While it looks a bit of a mess, most of the issues are cosmetic. All of that horrible gaffe tape needs to go. That revealed a lose strap button that was soon fixed by plugging the screw hole with matchstick and PVA and re drilling. I’ll fit strap locks to this. Those stickers will have to go as well.
The missing bridge was found in the case. Unfortunately it is missing one saddle. Apparently this is a common problem with these 3 point Gibson bass bridges. The saddles are only held in place by pressure from the string. If the string breaks the saddle can, and often does, fall out to be lost forever in the mosh pit.
Buying saddles for most guitar bridges is a painless exercise. Not so with this. Gibson bass guitars are a rare beast, the market being dominated by Fender and their clones. This means that spares availability isn’t great. Black saddles were not be found. A whole bridge in black wouldn’t give much change from £100. I found a chrome bridge from China for £20. I retained the original bridge but transferred the chrome saddles, hoping that they would not look out of place behind the shiny strings.

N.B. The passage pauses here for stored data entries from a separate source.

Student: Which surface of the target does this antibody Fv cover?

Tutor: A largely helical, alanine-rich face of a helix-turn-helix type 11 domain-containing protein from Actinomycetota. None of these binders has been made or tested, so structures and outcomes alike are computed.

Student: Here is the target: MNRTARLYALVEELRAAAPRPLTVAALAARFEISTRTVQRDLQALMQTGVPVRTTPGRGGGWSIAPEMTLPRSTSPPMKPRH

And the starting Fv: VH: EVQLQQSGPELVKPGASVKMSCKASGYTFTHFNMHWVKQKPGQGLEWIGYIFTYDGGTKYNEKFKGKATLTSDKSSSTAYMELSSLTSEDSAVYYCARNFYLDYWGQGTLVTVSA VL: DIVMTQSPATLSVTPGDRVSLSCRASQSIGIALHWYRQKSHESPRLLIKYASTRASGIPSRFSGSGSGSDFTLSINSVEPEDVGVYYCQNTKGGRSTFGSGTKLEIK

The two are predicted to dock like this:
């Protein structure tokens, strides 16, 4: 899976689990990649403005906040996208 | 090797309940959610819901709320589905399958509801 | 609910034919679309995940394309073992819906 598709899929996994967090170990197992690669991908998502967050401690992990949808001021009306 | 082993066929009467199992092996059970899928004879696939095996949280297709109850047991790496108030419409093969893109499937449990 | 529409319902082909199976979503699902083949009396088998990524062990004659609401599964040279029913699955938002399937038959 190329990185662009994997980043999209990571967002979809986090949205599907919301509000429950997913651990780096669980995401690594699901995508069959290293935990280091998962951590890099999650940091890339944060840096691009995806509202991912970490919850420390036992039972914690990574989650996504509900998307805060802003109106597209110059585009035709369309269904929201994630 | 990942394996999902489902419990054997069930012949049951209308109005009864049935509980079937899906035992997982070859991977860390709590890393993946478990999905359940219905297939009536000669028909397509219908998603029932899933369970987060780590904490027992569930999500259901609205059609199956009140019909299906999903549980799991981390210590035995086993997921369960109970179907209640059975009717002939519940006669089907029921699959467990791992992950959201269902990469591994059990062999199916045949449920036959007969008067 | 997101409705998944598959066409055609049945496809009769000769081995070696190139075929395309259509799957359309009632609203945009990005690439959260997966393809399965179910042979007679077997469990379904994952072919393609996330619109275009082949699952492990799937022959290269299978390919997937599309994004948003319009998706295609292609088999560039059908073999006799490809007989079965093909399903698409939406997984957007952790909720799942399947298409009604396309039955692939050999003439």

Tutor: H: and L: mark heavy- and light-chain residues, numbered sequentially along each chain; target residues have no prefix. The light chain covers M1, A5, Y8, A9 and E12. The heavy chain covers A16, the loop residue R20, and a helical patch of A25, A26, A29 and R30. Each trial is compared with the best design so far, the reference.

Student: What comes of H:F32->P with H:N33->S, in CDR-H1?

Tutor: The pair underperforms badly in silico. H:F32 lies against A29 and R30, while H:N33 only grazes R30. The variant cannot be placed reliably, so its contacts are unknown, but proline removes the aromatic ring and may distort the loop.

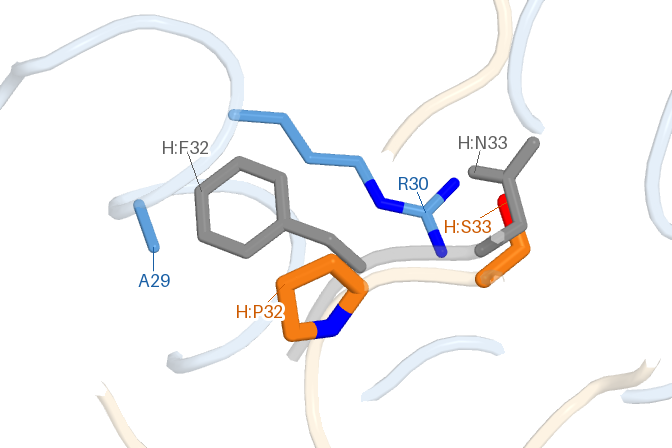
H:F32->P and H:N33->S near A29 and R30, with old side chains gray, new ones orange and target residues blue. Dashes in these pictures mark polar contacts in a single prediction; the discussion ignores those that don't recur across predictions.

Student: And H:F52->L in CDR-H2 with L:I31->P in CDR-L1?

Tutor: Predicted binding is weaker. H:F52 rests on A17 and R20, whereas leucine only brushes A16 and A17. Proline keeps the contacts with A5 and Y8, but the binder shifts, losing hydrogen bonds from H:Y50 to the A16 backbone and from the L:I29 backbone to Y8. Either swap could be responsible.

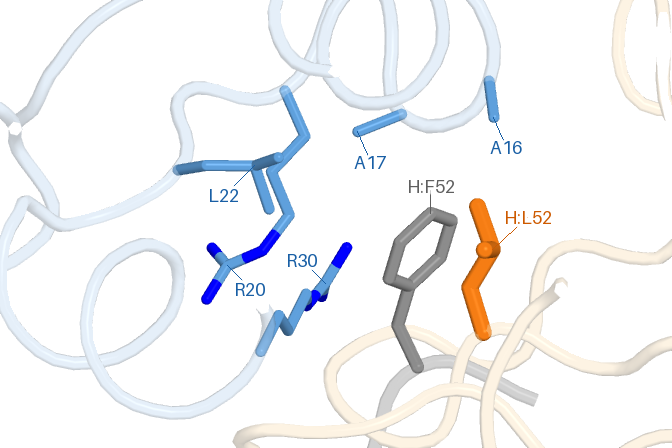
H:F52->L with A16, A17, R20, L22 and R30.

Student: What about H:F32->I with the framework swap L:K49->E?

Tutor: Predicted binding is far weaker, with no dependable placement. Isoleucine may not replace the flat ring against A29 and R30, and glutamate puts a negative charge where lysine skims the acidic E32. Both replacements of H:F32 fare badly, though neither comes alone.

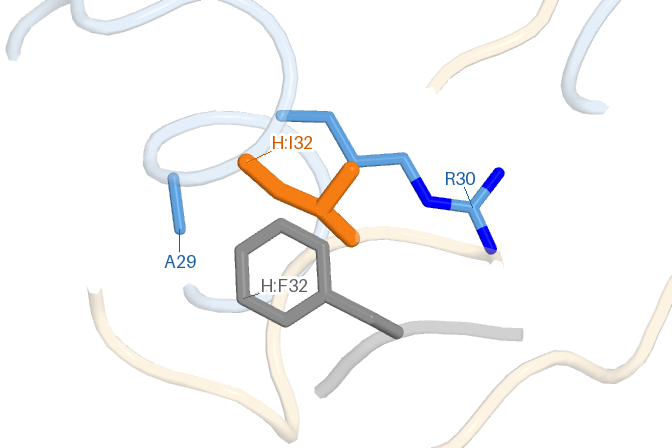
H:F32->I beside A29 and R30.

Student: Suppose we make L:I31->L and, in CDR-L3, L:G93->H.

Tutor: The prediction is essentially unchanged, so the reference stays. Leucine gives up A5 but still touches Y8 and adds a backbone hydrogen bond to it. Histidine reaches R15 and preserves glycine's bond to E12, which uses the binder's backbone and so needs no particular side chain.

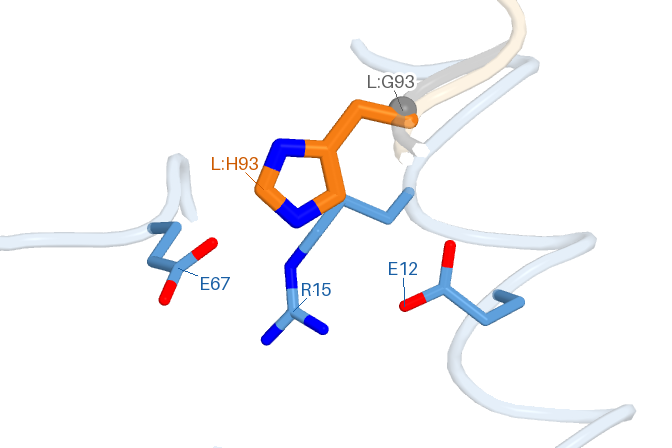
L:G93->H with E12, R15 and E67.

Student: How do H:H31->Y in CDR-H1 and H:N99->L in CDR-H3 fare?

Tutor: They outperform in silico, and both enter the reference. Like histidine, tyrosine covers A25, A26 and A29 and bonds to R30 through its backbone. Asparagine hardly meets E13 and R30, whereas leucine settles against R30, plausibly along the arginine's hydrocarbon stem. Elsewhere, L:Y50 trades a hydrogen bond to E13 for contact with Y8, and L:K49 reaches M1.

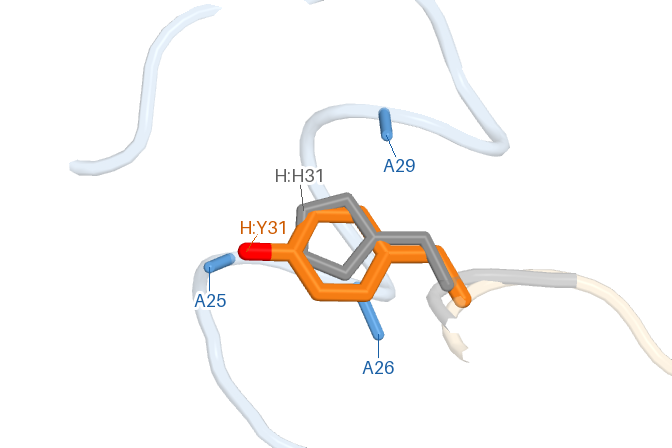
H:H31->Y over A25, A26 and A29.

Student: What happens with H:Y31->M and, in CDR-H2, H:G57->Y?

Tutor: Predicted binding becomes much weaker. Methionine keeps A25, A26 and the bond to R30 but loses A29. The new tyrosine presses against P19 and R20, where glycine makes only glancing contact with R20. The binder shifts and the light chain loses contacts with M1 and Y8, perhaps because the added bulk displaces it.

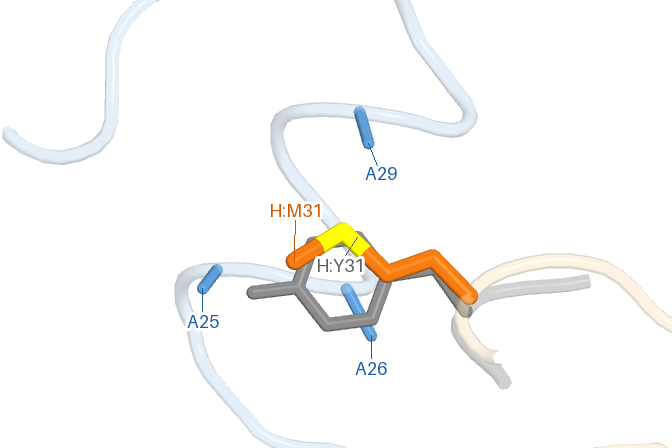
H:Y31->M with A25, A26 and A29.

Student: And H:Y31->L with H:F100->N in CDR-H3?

A the other end of the neck the nut was broken. I fitted and fettled a replacement. That nice new string set mentioned earlier holds everything together. I spent some time tuning up and setting the action and intonation. Plays well now.
Now the electrics. The pickups were sitting rather low in the body. They stayed that way when I loosened their screws. It turned out that the foam rubber underneath had perished. Fortunately I have some foam of the right type in my spares, so this was quickly sorted.
Controls were ok, except the tone pot. Crackly pots can often be sorted by a squirt of switch cleaner spray and a good wiggle. On this occasion this chemotherapy didn’t do the trick. Transplant surgery was required. Here we see the new part being soldered in. Note the use of a beer mat to hold the part still and protect the body from damage.
So an outlay of £20 for a case with a free guitar, plus £20 for the bridge and another tenner for nut and electrics. Call it £50 for a very nice bass guitar. The case came free!